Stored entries
_ _ _

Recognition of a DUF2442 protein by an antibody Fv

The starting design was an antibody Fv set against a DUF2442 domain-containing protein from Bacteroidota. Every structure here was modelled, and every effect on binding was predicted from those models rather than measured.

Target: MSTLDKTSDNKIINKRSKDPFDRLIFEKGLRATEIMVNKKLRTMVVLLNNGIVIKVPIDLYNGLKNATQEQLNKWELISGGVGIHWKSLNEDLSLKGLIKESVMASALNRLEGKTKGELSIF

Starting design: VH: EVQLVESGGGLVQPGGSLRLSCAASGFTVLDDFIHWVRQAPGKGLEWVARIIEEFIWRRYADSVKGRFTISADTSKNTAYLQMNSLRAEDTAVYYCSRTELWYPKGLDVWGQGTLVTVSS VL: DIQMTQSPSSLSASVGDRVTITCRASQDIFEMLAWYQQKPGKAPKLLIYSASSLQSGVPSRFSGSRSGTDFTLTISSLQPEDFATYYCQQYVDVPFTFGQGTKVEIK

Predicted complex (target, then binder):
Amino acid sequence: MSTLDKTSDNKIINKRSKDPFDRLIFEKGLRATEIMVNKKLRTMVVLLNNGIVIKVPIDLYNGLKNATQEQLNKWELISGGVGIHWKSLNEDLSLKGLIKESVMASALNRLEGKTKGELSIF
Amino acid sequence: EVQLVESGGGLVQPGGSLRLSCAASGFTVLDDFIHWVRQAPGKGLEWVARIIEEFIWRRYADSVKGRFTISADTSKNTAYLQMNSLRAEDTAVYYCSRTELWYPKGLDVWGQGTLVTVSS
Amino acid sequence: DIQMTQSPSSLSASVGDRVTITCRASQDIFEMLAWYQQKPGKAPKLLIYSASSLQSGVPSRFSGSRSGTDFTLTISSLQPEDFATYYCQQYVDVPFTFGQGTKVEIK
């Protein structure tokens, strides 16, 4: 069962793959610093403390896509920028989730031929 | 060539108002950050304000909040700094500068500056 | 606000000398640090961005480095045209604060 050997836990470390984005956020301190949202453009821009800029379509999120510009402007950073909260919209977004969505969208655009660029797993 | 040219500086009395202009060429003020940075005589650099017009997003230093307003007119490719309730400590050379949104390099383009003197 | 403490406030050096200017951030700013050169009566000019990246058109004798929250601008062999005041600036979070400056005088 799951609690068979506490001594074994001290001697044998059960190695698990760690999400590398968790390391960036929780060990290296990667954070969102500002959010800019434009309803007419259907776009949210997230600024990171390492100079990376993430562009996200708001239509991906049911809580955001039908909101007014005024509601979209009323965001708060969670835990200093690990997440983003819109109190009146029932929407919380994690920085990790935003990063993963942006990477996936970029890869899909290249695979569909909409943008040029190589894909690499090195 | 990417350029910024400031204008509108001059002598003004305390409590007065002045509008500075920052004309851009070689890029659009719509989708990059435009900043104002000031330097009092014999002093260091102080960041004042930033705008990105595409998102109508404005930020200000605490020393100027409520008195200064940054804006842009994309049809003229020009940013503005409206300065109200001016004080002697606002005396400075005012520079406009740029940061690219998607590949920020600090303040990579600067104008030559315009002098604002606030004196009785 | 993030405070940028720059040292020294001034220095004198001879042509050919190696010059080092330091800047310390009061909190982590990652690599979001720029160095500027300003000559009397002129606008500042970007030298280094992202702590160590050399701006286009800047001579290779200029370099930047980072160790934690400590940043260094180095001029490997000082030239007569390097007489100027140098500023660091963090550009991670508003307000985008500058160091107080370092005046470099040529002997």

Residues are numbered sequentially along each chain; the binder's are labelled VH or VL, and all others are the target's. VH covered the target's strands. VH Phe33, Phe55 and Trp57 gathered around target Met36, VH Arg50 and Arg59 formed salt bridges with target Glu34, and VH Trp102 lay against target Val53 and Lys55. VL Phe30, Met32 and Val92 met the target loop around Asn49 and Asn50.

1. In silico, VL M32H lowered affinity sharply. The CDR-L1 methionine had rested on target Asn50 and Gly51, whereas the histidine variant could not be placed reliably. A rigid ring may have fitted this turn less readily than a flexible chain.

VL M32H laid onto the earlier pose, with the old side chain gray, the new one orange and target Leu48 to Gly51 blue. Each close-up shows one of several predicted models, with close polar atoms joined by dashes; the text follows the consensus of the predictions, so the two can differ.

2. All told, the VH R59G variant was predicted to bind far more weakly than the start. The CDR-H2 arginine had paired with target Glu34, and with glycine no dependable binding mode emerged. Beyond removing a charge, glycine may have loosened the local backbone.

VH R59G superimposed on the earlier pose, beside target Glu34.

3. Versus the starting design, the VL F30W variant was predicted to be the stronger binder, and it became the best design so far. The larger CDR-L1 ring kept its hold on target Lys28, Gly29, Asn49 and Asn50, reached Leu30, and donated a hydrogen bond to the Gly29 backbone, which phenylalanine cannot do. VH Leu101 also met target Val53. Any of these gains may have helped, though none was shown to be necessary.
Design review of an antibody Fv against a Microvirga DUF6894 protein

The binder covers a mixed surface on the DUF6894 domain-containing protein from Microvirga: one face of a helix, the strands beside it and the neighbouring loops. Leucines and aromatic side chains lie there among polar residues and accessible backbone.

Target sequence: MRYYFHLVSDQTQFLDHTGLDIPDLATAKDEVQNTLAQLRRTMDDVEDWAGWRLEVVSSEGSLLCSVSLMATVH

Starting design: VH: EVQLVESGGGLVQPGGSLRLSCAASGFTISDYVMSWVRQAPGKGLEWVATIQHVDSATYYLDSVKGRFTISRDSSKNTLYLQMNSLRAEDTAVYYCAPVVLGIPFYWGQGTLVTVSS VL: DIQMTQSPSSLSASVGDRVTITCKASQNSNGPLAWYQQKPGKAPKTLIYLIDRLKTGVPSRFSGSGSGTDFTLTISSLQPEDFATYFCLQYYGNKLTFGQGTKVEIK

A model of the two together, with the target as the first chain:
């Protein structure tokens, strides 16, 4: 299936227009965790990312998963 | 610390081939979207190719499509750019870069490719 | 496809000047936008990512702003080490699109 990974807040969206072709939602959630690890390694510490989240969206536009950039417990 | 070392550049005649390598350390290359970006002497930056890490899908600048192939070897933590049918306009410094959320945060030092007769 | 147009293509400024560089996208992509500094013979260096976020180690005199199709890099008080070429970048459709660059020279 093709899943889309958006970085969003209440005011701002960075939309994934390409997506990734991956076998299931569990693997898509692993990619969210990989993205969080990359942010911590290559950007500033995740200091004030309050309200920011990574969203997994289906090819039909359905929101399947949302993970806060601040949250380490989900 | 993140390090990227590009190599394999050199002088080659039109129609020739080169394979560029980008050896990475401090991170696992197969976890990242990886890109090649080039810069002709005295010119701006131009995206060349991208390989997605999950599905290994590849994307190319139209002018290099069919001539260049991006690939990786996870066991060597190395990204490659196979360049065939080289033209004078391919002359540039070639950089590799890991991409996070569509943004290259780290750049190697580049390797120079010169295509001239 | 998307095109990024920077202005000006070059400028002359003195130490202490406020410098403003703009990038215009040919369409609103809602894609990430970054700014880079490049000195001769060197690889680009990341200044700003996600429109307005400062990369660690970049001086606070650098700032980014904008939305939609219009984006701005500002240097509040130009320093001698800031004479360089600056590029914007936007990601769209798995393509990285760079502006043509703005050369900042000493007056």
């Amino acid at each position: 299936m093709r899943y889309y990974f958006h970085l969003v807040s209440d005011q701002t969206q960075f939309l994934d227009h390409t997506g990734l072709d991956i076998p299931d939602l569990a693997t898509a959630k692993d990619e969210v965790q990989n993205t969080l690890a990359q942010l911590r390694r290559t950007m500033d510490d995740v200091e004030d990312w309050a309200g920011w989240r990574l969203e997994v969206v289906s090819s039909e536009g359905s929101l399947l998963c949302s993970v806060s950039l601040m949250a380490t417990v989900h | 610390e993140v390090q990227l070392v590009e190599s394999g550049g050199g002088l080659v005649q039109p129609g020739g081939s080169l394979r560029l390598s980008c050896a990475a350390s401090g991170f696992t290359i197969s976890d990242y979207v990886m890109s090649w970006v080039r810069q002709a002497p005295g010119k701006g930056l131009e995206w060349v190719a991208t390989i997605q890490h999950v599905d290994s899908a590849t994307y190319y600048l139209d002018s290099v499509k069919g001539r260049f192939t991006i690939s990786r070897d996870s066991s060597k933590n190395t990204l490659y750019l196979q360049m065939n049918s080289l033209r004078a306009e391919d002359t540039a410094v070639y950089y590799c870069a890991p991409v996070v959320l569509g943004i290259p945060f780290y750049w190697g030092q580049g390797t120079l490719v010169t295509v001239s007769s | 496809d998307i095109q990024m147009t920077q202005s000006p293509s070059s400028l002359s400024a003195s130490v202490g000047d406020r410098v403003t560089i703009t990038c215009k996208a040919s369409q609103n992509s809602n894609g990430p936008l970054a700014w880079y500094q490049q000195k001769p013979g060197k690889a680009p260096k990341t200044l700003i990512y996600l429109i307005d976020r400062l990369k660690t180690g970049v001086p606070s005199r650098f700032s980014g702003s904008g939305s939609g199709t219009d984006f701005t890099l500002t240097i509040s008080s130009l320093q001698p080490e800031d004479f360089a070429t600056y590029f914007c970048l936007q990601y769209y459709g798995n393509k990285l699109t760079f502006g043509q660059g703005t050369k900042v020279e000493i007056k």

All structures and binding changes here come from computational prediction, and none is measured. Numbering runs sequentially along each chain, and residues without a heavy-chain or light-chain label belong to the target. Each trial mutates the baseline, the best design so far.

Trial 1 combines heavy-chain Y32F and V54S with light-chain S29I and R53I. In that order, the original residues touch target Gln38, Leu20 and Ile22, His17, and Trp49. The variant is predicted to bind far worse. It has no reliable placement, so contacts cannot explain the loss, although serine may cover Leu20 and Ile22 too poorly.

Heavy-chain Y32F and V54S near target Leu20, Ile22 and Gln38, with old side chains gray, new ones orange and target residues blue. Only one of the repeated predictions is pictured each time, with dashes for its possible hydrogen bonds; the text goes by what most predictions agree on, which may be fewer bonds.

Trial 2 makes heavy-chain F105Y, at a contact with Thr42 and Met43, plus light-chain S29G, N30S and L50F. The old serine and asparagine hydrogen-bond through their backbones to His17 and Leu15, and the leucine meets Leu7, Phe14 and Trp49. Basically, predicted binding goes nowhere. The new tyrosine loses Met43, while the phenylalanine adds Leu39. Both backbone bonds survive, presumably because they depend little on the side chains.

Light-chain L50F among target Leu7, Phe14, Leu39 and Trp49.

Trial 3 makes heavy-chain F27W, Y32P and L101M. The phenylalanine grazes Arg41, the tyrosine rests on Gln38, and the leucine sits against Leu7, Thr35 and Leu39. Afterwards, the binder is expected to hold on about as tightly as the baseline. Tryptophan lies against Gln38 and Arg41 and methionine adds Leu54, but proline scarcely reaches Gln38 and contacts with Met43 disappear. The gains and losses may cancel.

_ _ _

# Activity:
Taking the line with "VL M32H laid" as the first and the line with "Design review of" as the last, retype that stretch of the data above exactly, with no other lines.

# Written answer:
VL M32H laid onto the earlier pose, with the old side chain gray, the new one orange and target Leu48 to Gly51 blue. Each close-up shows one of several predicted models, with close polar atoms joined by dashes; the text follows the consensus of the predictions, so the two can differ.

2. All told, the VH R59G variant was predicted to bind far more weakly than the start. The CDR-H2 arginine had paired with target Glu34, and with glycine no dependable binding mode emerged. Beyond removing a charge, glycine may have loosened the local backbone.

VH R59G superimposed on the earlier pose, beside target Glu34.

3. Versus the starting design, the VL F30W variant was predicted to be the stronger binder, and it became the best design so far. The larger CDR-L1 ring kept its hold on target Lys28, Gly29, Asn49 and Asn50, reached Leu30, and donated a hydrogen bond to the Gly29 backbone, which phenylalanine cannot do. VH Leu101 also met target Val53. Any of these gains may have helped, though none was shown to be necessary.
Design review of an antibody Fv against a Microvirga DUF6894 protein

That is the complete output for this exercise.